Return the lines exactly as they stand, from the first of the material through the line containing "This is the".
--- START ---
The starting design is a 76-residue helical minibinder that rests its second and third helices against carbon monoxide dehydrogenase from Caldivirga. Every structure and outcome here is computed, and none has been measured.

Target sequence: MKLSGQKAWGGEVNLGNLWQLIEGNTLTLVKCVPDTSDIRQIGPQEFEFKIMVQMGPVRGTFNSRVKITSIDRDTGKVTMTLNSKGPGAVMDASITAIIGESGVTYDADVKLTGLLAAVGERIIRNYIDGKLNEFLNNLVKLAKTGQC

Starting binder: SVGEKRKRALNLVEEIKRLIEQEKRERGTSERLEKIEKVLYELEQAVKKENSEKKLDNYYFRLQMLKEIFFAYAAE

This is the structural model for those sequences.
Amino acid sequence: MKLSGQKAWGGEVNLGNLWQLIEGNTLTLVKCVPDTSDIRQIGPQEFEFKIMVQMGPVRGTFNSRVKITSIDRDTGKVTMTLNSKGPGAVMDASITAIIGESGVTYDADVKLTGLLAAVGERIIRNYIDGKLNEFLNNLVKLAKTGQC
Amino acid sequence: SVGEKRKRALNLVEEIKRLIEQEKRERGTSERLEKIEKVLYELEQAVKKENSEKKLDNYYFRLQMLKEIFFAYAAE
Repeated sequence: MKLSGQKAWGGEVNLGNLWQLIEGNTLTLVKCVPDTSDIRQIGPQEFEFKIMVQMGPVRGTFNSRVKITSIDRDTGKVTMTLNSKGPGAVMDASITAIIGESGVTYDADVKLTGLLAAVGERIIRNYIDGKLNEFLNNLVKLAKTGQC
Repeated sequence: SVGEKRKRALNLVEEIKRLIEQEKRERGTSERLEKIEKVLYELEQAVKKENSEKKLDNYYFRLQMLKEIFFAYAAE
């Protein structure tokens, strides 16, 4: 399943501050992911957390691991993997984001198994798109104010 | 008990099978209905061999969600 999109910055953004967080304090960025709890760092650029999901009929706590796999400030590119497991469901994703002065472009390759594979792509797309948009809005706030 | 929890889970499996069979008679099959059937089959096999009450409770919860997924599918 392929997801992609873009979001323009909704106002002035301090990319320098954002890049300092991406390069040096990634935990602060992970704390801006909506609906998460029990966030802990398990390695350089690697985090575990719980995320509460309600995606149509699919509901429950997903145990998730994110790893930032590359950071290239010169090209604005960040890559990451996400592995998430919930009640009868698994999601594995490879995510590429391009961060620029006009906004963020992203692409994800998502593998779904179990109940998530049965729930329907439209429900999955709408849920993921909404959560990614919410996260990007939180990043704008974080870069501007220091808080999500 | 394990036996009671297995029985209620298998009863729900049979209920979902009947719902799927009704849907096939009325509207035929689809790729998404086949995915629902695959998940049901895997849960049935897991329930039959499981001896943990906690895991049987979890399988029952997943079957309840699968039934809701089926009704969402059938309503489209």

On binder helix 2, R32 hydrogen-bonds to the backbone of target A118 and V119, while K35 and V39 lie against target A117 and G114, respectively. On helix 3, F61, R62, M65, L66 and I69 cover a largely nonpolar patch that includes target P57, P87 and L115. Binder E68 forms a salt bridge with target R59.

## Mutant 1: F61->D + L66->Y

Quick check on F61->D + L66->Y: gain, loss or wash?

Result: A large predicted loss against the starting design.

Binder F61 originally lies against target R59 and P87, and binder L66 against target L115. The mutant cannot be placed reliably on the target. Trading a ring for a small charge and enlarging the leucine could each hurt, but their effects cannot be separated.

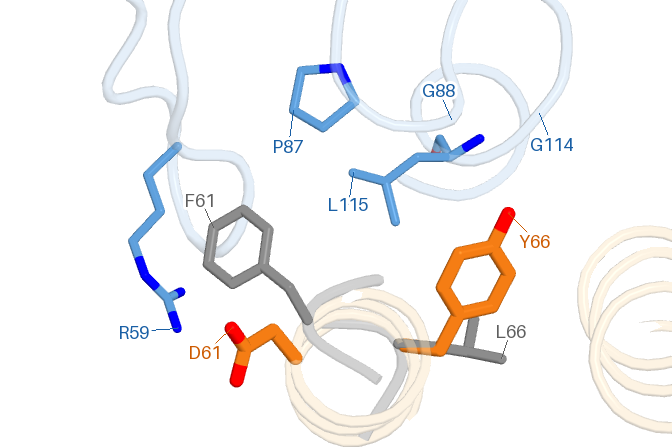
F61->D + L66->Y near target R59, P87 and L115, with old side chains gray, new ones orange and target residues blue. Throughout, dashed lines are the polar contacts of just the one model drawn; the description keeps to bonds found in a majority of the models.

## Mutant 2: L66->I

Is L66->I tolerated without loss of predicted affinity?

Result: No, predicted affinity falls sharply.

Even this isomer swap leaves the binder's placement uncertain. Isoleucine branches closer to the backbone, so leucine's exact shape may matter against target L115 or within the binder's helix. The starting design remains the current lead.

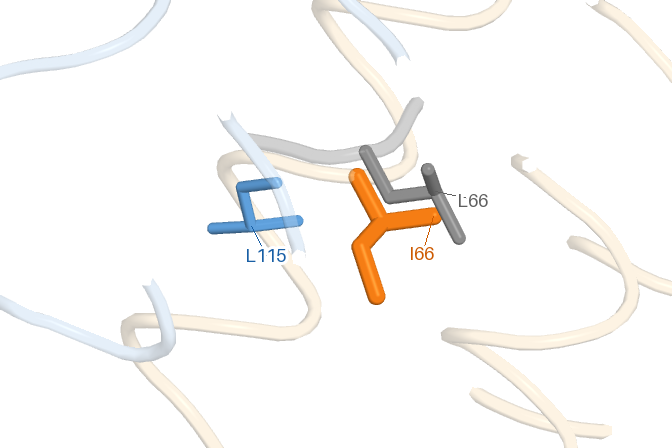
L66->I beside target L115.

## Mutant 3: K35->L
--- END ---
Finished exercise:
The starting design is a 76-residue helical minibinder that rests its second and third helices against carbon monoxide dehydrogenase from Caldivirga. Every structure and outcome here is computed, and none has been measured.

Target sequence: MKLSGQKAWGGEVNLGNLWQLIEGNTLTLVKCVPDTSDIRQIGPQEFEFKIMVQMGPVRGTFNSRVKITSIDRDTGKVTMTLNSKGPGAVMDASITAIIGESGVTYDADVKLTGLLAAVGERIIRNYIDGKLNEFLNNLVKLAKTGQC

Starting binder: SVGEKRKRALNLVEEIKRLIEQEKRERGTSERLEKIEKVLYELEQAVKKENSEKKLDNYYFRLQMLKEIFFAYAAE

This is the structural model for those sequences.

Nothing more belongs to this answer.